The agreement was to be submitted to the state Public Utility Commission signed by the railroad, Tunkhannock Township, Eaton Township and Tunkhannock Borough regarding a signal switch that drops a safety gate across state Route 29 at the U.S. Route 6 intersection.
Where the signal switch is now located, a train entering the proposed side rail will trip it, causing the gate to drop blocking traffic while the train unloads at the station. This could cause potentially large traffic jams on both north- and south-bound lanes.
The agreement would allow the rail company to relocate the switch beyond the side rail but before the highway intersection.
The new information arrived in the hands of two women looking to shut down the project completely.

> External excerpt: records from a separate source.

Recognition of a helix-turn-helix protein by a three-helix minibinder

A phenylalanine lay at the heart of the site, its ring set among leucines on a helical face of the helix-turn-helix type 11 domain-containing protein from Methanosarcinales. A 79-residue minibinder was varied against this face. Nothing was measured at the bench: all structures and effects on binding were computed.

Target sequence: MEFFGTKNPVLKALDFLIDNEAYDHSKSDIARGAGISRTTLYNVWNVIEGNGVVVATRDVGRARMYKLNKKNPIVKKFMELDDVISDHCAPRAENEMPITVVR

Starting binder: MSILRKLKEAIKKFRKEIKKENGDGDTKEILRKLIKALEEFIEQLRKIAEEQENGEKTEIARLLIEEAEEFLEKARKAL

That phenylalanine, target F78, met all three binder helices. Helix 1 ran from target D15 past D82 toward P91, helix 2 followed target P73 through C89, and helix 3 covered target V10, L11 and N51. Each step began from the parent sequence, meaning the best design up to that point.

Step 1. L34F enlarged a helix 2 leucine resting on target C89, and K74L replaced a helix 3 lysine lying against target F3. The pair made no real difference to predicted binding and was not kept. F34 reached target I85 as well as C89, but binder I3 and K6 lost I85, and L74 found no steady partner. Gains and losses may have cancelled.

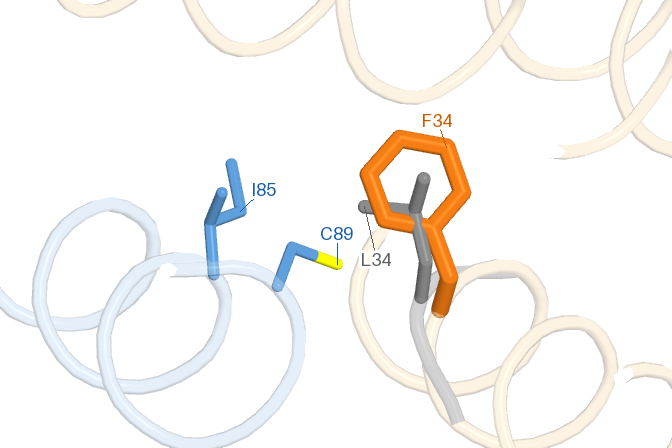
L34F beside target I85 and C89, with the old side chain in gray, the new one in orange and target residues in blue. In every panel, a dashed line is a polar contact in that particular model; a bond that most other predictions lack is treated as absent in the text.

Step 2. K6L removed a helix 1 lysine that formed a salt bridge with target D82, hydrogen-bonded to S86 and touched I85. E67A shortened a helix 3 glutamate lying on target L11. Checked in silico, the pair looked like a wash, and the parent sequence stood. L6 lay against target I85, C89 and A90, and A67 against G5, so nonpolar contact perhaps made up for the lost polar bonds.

Betty Ann Weaver Shaver and Audrey Gozdiskowski have been working against the company for fear that, if constructed, the station would bring environmental, health and traffic hazards straight to the middle of town. The women submitted a list of requests for the supervisors to consider in efforts to stop it.
The requests included:
• Finding out if they can effectively piggy-back on Eaton Township’s zoning rules, which could prevent the site from going up.
• Request the state Department of Environmental Protection to conduct baseline air, water and soil quality tests.
• Request D&I to perform similar baseline tests.
• Request efforts to mitigate or identify traffic congestion that could arise due to the excessive truck traffic.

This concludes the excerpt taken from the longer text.